What about regional or provincial association events that are smaller and cheaper?
For some operators, smaller provincial events offer a better cost-to-value ratio than national trade shows: shorter travel, higher overlap with operators in the same province, and a shorter time commitment. The right choice depends on what you are looking to get out of the event.
If I skip the trade show, how do I stay current on regulatory changes?
Subscribe to your provincial association's newsletter (this is included with membership). The vast majority of regulatory changes that materially affect a campground are flagged in the newsletter or in an industry email blast within days. Trade-show sessions are not the only or even the primary channel for this information in 2026.
How do I evaluate new software without going to the show?

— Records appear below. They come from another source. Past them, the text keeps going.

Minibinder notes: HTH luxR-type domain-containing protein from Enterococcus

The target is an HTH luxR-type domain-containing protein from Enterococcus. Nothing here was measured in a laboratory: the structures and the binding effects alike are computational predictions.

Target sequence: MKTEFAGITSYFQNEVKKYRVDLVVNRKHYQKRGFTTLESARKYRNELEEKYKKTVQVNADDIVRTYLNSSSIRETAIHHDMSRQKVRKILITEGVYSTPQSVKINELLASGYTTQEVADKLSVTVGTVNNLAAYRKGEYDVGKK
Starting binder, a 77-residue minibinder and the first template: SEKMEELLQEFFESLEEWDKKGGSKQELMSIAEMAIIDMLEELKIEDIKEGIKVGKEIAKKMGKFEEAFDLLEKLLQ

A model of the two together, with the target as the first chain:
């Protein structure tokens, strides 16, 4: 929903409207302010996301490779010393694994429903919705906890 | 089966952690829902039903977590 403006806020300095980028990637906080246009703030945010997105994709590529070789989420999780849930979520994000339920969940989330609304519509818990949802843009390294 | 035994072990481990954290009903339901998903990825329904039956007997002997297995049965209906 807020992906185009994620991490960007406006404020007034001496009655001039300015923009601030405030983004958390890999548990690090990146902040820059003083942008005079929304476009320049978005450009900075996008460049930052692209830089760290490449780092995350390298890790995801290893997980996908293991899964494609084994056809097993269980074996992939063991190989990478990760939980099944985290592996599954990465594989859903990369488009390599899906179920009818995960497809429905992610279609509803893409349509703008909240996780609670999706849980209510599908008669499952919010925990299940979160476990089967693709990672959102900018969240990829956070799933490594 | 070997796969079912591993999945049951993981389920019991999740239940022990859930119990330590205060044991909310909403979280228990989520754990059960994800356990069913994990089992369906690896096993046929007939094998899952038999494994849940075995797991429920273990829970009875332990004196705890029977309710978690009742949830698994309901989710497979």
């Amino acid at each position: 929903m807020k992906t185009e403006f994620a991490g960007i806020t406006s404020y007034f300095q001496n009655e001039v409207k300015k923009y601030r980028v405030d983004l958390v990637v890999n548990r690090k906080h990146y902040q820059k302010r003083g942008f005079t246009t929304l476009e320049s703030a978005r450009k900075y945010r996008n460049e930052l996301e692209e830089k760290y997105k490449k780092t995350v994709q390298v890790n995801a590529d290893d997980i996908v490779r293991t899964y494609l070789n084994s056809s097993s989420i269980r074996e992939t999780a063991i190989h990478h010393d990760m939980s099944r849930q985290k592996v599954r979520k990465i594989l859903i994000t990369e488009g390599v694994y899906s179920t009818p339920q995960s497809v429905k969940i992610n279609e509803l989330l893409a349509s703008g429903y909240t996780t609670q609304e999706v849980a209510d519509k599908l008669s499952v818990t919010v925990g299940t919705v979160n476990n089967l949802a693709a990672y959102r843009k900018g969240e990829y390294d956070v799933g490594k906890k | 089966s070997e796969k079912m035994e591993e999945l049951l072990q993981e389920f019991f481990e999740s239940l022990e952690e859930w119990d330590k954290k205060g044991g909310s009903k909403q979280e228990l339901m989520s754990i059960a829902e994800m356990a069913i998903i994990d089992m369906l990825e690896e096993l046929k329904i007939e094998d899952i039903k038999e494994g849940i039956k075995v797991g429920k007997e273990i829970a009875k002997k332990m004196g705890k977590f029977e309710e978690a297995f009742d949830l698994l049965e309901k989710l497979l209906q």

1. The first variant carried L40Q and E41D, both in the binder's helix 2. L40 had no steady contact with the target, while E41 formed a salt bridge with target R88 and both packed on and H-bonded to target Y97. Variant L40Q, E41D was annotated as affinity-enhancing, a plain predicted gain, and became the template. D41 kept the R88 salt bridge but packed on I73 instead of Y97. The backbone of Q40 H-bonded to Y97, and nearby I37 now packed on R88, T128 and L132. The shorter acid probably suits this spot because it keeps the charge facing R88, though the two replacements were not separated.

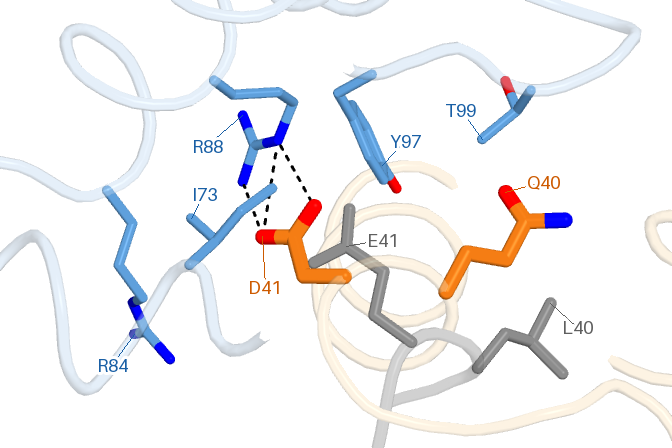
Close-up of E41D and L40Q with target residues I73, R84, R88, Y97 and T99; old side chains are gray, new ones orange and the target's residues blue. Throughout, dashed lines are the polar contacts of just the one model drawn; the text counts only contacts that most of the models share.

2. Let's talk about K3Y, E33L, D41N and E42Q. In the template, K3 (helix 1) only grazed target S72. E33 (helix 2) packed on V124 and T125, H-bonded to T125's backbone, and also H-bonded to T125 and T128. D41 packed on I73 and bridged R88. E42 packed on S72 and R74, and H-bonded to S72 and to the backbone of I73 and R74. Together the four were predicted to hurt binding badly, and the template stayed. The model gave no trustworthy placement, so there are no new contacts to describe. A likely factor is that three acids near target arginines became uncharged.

Direct sales-rep video calls, free trials, and operator-community forums (Facebook groups for Canadian campground operators are surprisingly active) deliver more depth than a 15-minute booth conversation. We cover this in our platform comparison at /learn/campground-booking-platforms-canada.
How do I verify an association's advocacy track record?
Some Canadian camping associations have documented advocacy work — most notably the Fair Camp Tax campaign (faircamptax.ca), a multi-year effort by CCRVA, the Canadian Camping and RV Council, and partner organizations to restore small-business-deduction eligibility for private campgrounds. That campaign produced Bill C-410, introduced in the House of Commons in June 2024 by MP Lianne Rood. Beyond the tax-status work, the depth of regular dated submissions and parliamentary appearances varies by association. Operators evaluating advocacy as a member benefit should ask each association for current activity and check the federal lobbyist registry at lobbycanada.gc.ca.